Correlation Between Ecopetrol and West Red
Can any of the company-specific risk be diversified away by investing in both Ecopetrol and West Red at the same time? Although using a correlation coefficient on its own may not help to predict future stock returns, this module helps to understand the diversifiable risk of combining Ecopetrol and West Red into the same portfolio, which is an essential part of the fundamental portfolio management process.
By analyzing existing cross correlation between Ecopetrol SA ADR and West Red Lake, you can compare the effects of market volatilities on Ecopetrol and West Red and check how they will diversify away market risk if combined in the same portfolio for a given time horizon.

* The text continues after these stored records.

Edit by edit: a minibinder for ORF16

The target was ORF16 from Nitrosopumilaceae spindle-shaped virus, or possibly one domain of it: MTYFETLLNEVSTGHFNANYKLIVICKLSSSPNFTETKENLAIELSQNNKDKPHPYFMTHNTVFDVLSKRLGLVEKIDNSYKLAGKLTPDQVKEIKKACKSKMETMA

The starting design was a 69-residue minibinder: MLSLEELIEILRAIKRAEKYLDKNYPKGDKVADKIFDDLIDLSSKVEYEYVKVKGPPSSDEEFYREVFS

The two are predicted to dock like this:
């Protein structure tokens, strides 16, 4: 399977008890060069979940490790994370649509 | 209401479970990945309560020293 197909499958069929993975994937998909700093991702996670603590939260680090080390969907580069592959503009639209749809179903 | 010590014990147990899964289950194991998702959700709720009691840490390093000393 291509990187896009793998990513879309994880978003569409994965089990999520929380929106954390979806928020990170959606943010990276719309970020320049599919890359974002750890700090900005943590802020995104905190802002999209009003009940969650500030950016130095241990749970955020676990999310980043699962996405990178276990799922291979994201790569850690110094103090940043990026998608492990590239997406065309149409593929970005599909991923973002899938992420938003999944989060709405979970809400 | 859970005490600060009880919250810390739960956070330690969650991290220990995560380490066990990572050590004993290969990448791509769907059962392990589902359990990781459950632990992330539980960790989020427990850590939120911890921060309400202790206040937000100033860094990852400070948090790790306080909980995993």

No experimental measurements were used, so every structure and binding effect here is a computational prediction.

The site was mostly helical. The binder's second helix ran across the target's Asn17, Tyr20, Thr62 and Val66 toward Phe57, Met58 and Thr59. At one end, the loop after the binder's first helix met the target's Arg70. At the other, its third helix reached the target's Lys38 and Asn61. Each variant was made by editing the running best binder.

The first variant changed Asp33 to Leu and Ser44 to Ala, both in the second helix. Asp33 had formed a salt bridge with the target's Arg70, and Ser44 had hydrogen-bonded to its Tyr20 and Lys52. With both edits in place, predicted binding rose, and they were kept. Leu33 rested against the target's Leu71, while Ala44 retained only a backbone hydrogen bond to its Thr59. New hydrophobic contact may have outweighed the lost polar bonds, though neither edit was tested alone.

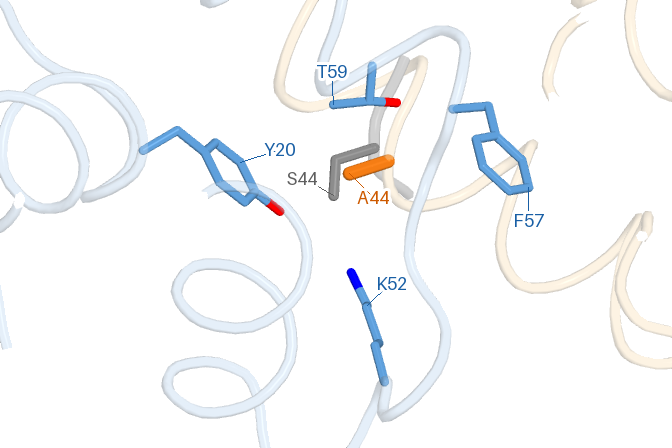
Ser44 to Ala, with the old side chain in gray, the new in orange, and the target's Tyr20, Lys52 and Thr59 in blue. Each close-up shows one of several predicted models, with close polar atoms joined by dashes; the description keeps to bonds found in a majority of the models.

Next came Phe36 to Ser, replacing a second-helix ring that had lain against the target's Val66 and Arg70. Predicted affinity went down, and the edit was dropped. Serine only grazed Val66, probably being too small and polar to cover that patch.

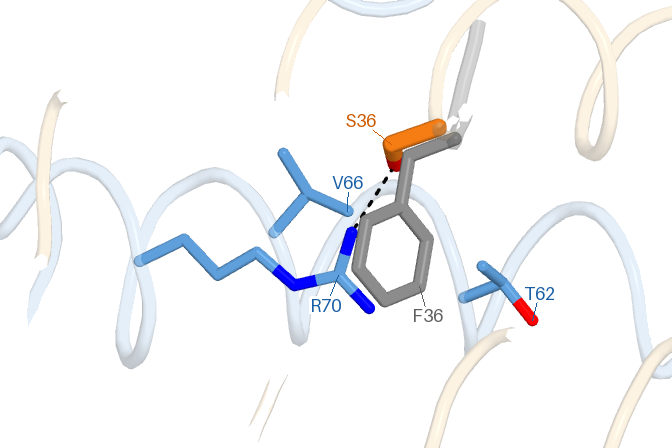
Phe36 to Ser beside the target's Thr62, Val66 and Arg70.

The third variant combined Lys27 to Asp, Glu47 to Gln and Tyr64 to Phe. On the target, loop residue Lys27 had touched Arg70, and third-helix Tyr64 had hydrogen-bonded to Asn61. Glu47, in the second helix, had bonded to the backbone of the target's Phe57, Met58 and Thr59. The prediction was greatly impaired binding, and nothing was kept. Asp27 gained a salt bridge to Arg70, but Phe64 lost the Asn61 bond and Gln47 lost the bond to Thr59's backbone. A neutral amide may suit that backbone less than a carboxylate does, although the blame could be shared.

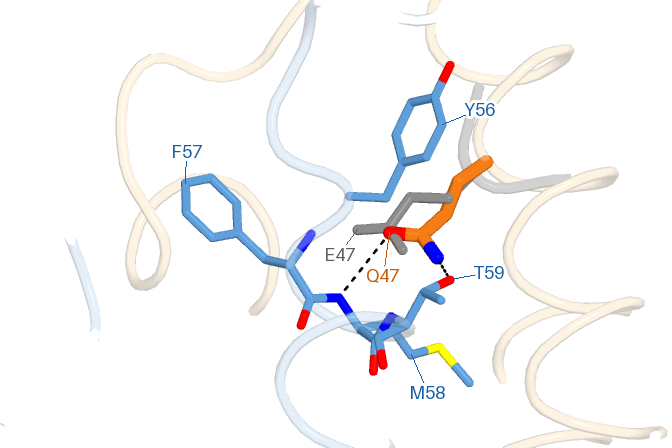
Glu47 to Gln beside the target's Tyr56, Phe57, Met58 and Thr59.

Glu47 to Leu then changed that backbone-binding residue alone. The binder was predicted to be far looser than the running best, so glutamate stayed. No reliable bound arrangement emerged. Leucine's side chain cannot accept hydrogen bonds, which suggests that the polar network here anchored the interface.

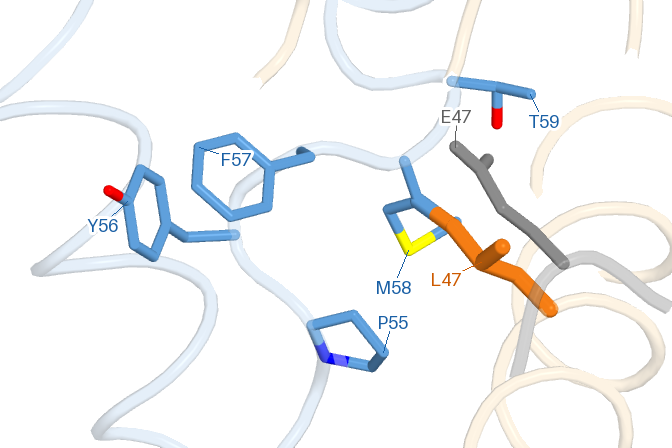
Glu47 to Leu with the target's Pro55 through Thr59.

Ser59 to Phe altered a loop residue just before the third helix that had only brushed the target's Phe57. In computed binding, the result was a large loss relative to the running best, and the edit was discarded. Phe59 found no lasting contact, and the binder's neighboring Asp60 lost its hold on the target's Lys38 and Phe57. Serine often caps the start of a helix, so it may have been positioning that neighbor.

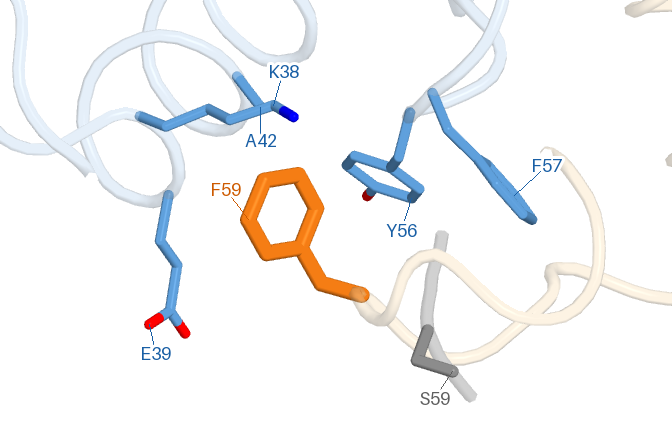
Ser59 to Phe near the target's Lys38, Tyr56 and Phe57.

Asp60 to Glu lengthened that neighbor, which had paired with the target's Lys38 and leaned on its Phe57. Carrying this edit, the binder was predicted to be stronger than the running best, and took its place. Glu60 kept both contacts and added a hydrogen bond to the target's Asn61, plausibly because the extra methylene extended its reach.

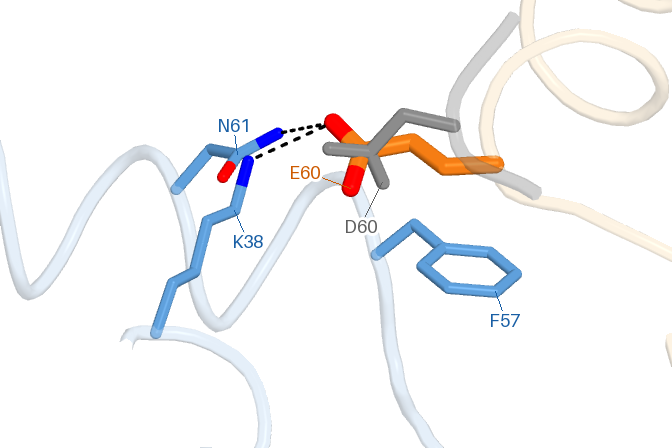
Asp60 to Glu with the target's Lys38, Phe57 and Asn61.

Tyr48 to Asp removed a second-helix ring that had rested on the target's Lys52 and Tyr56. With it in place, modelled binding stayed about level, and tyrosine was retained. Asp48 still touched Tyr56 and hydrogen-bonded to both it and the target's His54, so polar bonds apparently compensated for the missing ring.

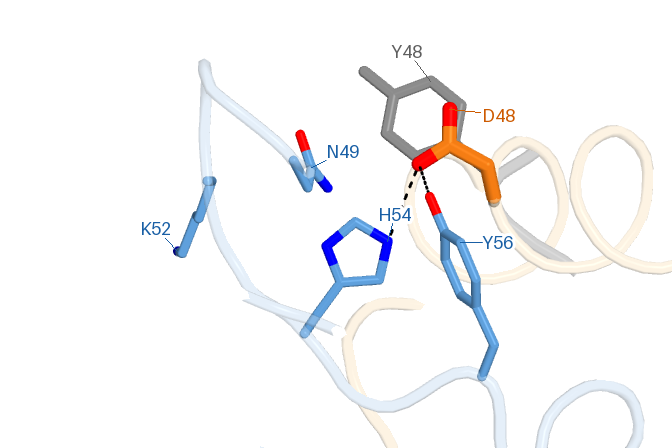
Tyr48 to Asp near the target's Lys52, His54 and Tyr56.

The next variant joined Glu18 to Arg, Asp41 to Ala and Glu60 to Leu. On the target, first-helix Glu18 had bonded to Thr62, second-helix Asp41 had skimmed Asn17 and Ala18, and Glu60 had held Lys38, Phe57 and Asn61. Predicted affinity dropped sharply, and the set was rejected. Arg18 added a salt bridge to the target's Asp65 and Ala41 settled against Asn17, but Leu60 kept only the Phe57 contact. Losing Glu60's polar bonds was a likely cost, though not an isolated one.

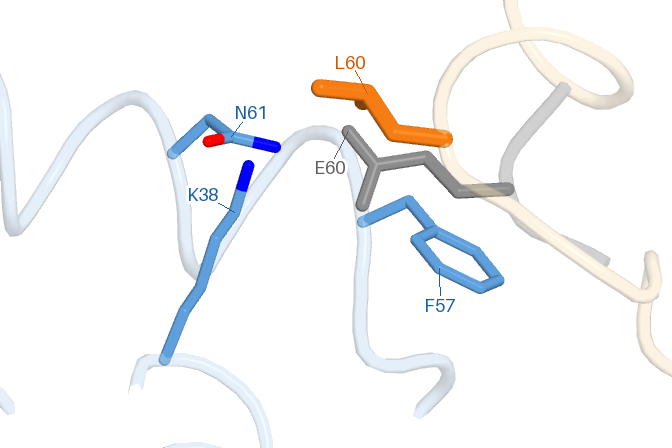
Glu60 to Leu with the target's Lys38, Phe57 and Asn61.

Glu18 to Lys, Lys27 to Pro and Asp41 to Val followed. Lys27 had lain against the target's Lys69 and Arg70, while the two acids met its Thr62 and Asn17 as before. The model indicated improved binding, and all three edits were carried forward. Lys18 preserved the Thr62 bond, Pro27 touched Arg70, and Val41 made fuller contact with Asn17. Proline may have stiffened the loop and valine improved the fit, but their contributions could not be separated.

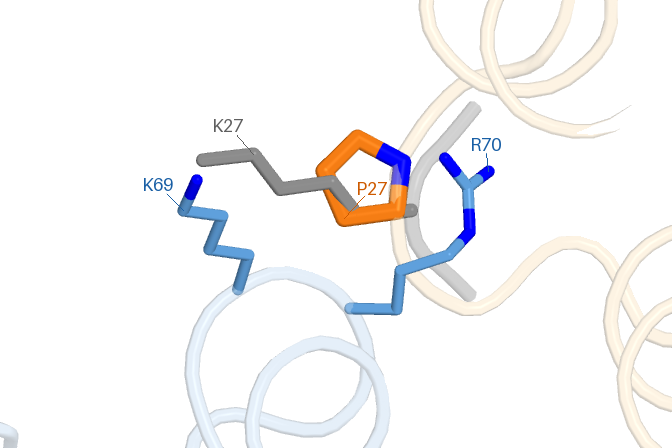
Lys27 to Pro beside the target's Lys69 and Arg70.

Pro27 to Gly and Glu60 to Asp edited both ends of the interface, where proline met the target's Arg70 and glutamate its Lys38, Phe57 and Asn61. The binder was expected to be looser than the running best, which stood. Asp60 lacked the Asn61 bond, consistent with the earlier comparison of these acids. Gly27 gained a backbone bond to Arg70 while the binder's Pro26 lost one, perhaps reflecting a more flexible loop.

You can also utilize pair trading strategies of matching a long position in Ecopetrol with a short position of West Red. Check out your portfolio center. Please also check ongoing floating volatility patterns of Ecopetrol and West Red.
Diversification Opportunities for Ecopetrol and West Red
Poor diversification
The 3 months correlation between Ecopetrol and West is 0.61. Overlapping area represents the amount of risk that can be diversified away by holding Ecopetrol SA ADR and West Red Lake in the same portfolio, assuming nothing else is changed. The correlation between historical prices or returns on West Red Lake and Ecopetrol is a relative statistical measure of the degree to which these equity instruments tend to move together. The correlation coefficient measures the extent to which returns on Ecopetrol SA ADR are associated (or correlated) with West Red. Values of the correlation coefficient range from -1 to +1, where. The correlation of zero (0) is possible when the price movement of West Red Lake has no effect on the direction of Ecopetrol i.e., Ecopetrol and West Red go up and down completely randomly.
Pair Corralation between Ecopetrol and West Red
Allowing for the 90-day total investment horizon Ecopetrol SA ADR is expected to under-perform the West Red. But the stock apears to be less risky and, when comparing its historical volatility, Ecopetrol SA ADR is 1.77 times less risky than West Red. The stock trades about -0.14 of its potential returns per unit of risk. The West Red Lake is currently generating about -0.02 of returns per unit of risk over similar time horizon. If you would invest 45.00 in West Red Lake on September 5, 2024 and sell it today you would lose (6.00) from holding West Red Lake or give up 13.33% of portfolio value over 90 days.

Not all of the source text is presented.